▶ **Aim of the exercise**
Within the entries below, please retype exactly the lines starting with the line that has "## The nonpolar patch and its surroundings" and going on through the line that has "F5L is shown", but not the pictures.

(Records from a data collection)
*** Block opens ***

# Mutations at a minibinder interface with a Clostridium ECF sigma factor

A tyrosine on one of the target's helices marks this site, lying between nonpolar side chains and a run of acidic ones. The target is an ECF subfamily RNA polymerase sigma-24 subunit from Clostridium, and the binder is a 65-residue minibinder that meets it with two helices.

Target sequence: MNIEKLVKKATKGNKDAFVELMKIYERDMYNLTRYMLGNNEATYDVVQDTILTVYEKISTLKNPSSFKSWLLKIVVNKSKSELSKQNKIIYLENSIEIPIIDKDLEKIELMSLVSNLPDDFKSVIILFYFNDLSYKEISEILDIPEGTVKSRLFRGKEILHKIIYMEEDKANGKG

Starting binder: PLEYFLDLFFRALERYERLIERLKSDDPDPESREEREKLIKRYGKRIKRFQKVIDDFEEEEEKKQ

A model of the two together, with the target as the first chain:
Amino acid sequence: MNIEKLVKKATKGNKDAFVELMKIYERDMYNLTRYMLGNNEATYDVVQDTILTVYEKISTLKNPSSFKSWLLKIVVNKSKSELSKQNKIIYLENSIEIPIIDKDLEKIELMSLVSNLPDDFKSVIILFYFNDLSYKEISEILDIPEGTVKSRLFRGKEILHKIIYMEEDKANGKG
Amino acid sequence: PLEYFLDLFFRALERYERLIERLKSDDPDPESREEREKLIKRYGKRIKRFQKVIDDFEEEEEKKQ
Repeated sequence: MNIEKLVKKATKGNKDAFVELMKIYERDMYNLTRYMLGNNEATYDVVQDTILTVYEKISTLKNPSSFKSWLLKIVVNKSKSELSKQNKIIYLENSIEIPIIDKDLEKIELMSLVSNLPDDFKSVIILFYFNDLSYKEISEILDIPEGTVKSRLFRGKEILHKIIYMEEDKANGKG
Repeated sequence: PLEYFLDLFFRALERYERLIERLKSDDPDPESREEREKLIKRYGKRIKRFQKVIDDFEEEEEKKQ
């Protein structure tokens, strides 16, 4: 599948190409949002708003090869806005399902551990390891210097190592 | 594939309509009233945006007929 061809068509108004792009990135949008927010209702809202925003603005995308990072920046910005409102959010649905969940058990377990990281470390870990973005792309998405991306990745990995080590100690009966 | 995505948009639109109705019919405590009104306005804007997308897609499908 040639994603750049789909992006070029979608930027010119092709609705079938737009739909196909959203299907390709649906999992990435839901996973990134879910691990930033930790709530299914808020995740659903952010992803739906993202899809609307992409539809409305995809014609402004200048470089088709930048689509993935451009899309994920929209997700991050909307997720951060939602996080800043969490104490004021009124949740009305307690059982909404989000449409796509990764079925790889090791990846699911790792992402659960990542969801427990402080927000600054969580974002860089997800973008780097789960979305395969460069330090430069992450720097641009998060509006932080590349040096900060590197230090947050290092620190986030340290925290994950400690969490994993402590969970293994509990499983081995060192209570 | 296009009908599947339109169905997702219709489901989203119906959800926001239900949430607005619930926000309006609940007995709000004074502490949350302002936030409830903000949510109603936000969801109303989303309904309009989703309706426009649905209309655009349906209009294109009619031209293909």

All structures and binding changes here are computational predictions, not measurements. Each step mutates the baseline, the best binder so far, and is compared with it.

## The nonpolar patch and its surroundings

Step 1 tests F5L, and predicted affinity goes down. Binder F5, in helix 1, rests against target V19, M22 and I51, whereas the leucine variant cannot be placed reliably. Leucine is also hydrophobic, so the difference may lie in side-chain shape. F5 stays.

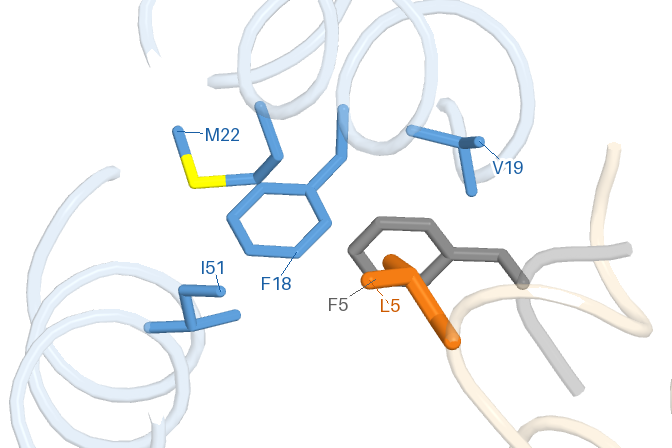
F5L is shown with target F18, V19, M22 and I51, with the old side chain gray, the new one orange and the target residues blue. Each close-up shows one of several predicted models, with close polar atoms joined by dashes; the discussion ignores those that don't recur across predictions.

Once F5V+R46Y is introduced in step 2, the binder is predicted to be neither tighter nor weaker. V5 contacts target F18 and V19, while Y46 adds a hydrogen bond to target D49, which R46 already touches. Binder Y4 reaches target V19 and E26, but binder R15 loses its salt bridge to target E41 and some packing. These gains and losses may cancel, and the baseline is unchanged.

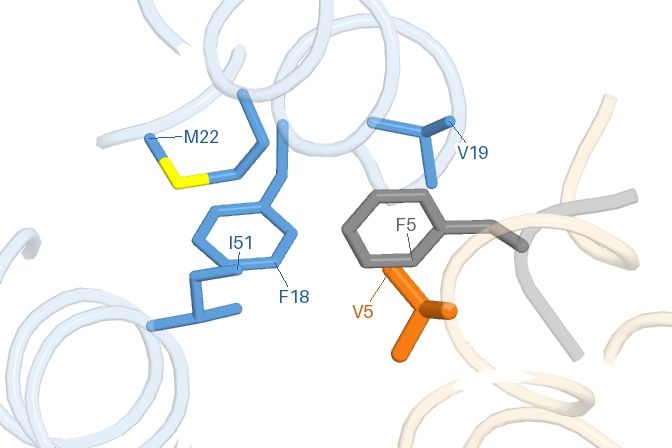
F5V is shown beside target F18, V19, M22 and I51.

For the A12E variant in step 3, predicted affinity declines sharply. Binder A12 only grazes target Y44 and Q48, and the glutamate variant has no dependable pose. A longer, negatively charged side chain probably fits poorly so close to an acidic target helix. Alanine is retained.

*** Block closes ***

▶ **Reply**
## The nonpolar patch and its surroundings

Step 1 tests F5L, and predicted affinity goes down. Binder F5, in helix 1, rests against target V19, M22 and I51, whereas the leucine variant cannot be placed reliably. Leucine is also hydrophobic, so the difference may lie in side-chain shape. F5 stays.

F5L is shown with target F18, V19, M22 and I51, with the old side chain gray, the new one orange and the target residues blue. Each close-up shows one of several predicted models, with close polar atoms joined by dashes; the discussion ignores those that don't recur across predictions.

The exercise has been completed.